# [DATASET RECORDS]
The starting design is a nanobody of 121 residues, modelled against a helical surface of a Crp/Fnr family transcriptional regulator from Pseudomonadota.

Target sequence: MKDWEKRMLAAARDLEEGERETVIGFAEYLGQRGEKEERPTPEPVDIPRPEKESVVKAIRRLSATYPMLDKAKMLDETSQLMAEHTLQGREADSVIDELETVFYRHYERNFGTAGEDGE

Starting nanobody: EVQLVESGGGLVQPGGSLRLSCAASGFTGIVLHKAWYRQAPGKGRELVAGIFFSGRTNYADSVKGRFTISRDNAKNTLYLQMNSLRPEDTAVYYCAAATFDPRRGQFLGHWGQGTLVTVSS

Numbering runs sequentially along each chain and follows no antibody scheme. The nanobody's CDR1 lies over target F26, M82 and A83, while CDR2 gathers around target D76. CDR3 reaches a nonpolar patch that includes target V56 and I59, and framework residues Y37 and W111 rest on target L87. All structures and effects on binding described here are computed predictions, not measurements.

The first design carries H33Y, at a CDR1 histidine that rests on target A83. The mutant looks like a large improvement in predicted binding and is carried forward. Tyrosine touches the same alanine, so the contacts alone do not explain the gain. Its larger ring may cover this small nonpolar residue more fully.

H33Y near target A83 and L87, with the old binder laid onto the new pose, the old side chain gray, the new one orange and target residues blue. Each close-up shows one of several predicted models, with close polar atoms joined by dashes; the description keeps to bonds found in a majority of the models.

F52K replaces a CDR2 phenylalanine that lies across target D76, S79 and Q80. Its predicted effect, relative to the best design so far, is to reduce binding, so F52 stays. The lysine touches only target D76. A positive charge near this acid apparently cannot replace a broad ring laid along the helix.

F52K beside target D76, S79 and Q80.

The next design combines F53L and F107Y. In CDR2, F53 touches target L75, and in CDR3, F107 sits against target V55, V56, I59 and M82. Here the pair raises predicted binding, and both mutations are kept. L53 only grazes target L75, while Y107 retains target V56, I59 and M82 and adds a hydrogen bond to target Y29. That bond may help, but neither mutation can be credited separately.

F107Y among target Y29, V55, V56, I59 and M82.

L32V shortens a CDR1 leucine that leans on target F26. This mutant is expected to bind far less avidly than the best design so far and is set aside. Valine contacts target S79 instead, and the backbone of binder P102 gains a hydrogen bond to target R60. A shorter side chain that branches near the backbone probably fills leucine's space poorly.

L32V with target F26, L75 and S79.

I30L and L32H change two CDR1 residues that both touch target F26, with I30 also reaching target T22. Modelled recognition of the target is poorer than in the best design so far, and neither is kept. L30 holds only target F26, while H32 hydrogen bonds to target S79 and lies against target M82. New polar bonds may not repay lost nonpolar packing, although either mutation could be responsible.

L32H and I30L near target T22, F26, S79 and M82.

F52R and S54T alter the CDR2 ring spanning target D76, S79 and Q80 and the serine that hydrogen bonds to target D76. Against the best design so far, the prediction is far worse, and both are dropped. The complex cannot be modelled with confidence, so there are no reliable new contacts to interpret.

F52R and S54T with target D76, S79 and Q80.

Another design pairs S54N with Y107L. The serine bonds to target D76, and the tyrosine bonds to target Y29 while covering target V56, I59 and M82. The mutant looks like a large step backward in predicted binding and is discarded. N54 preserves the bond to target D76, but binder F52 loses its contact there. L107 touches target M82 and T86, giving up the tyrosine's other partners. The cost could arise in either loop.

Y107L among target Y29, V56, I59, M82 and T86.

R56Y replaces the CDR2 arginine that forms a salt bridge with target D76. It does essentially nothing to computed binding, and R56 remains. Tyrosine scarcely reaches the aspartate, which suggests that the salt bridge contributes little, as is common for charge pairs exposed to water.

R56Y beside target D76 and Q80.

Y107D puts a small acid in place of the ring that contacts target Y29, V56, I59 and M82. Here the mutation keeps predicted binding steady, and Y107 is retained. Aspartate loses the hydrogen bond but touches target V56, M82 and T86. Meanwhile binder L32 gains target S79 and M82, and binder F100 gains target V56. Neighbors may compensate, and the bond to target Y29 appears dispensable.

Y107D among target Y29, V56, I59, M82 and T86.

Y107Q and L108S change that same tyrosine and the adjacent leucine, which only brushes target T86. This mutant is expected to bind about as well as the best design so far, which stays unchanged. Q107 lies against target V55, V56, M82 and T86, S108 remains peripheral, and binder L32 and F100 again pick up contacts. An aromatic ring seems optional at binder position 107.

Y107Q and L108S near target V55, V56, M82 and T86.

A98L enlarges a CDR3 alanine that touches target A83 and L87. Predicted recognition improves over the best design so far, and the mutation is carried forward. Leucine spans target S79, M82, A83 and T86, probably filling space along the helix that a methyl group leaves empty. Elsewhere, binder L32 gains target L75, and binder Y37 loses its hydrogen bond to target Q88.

* * *

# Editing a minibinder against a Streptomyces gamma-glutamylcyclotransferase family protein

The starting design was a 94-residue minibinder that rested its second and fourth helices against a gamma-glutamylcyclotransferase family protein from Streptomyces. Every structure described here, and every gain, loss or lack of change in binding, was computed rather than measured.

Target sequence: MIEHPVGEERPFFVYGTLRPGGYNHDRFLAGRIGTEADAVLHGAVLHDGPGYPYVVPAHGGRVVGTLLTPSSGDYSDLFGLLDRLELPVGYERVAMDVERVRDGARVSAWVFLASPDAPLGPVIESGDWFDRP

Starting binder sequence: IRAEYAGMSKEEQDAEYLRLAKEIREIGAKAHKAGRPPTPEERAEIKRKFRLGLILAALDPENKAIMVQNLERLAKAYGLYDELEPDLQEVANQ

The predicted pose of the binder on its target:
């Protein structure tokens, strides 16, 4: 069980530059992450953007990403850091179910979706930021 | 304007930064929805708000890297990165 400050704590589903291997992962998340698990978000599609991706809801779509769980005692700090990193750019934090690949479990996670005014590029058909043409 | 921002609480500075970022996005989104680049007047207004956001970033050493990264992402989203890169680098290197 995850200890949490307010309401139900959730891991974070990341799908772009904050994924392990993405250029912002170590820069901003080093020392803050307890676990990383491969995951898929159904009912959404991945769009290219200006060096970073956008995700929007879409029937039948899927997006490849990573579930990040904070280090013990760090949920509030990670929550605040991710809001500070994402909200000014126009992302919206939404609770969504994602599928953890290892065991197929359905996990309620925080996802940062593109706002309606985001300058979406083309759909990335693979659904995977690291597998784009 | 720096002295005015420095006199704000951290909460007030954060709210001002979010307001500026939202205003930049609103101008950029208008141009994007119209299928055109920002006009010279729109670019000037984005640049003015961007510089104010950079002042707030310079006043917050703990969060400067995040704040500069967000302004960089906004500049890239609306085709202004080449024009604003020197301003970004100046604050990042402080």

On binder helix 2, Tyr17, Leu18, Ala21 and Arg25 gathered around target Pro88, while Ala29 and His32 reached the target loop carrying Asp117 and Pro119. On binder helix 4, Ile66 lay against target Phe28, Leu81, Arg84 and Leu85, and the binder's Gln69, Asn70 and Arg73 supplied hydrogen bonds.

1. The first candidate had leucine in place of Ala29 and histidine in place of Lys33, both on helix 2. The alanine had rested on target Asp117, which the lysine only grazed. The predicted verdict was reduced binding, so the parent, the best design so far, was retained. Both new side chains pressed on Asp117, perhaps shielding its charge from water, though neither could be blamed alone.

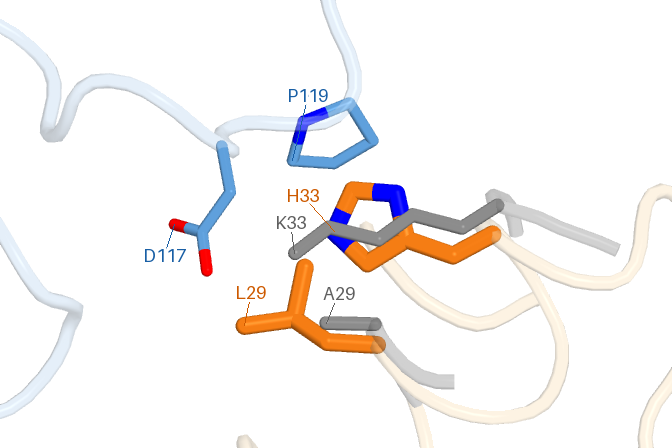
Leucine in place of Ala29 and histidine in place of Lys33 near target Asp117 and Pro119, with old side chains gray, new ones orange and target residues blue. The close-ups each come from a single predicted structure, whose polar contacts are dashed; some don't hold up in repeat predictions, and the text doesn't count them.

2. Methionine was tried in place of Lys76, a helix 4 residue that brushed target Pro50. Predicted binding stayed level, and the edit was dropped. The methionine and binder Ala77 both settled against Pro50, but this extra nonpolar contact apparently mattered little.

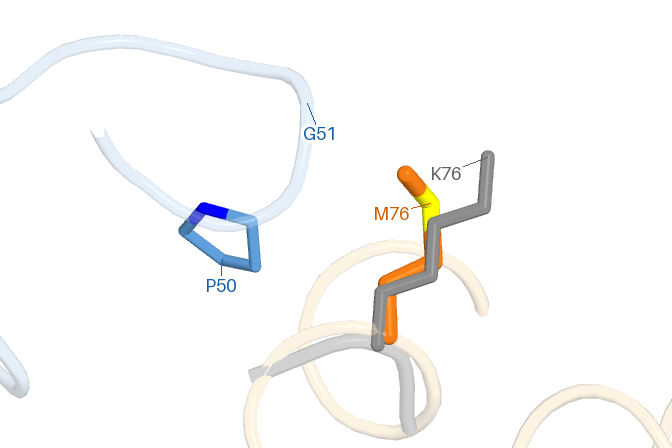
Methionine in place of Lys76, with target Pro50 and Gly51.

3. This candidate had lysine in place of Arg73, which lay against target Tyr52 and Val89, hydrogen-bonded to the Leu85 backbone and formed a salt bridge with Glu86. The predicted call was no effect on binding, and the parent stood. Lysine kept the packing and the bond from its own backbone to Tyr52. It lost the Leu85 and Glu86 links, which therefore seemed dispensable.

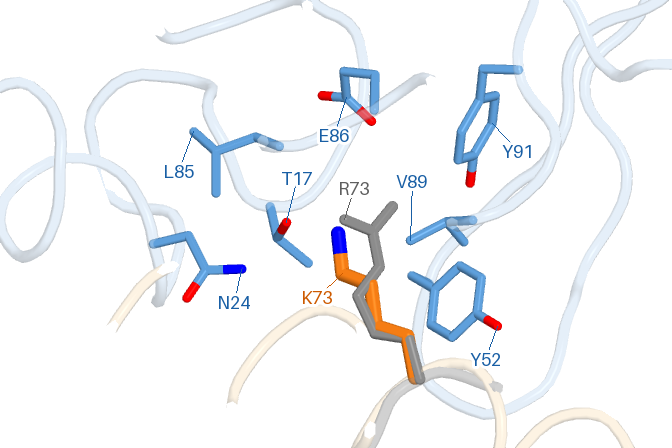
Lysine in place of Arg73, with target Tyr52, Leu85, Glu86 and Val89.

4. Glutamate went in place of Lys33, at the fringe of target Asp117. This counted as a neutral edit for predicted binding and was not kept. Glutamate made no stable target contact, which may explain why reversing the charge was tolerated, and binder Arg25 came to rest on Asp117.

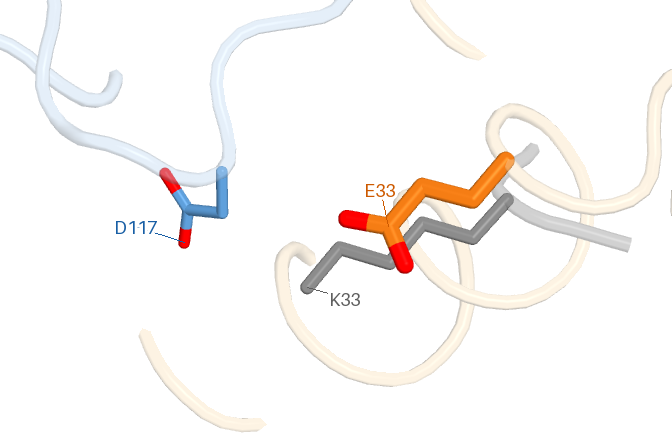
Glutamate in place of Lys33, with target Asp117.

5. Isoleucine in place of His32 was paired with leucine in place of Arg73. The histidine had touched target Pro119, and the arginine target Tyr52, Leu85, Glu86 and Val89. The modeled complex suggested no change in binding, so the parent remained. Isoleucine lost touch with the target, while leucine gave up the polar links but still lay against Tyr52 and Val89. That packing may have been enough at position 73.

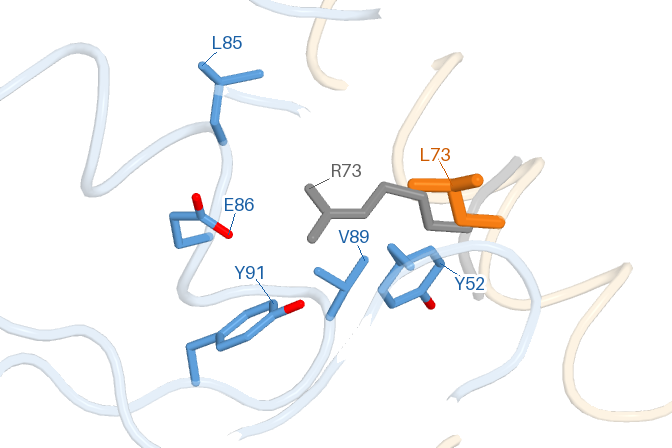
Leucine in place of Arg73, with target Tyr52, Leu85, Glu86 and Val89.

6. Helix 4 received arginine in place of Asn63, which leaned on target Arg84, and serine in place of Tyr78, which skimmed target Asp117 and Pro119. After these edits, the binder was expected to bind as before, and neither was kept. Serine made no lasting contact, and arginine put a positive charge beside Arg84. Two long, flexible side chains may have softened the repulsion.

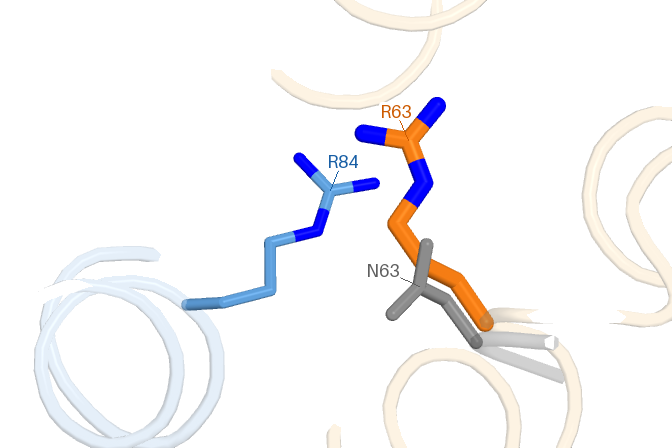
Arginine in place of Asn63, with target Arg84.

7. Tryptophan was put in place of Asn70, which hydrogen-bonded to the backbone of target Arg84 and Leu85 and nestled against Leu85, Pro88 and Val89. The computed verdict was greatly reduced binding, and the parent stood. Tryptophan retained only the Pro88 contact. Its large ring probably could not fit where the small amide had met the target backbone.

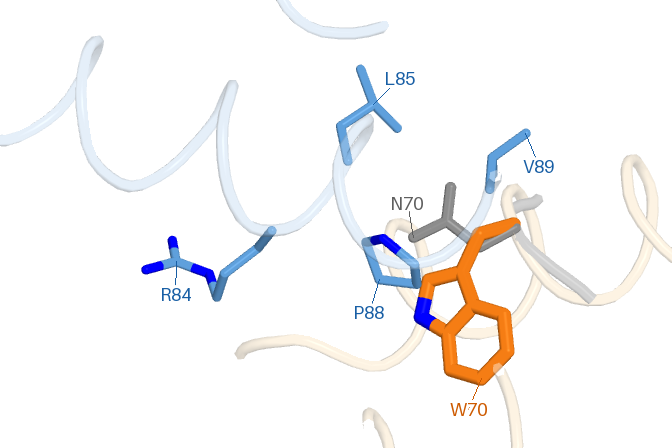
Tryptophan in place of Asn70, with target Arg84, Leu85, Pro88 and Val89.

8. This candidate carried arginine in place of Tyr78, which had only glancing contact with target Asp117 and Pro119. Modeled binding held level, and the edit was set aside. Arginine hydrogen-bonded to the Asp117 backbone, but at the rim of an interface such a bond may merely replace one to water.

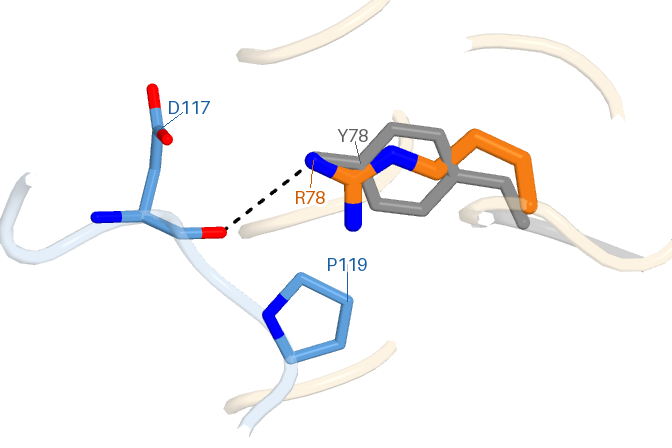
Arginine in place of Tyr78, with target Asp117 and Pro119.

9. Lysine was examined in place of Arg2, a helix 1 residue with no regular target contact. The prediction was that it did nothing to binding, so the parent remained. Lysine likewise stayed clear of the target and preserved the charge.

# [WORK TASK]
Please find every line in the records above that holds the word "Methionine" and copy it.

# [TASK OUTPUT]
2. Methionine was tried in place of Lys76, a helix 4 residue that brushed target Pro50. Predicted binding stayed level, and the edit was dropped. The methionine and binder Ala77 both settled against Pro50, but this extra nonpolar contact apparently mattered little.
Methionine in place of Lys76, with target Pro50 and Gly51.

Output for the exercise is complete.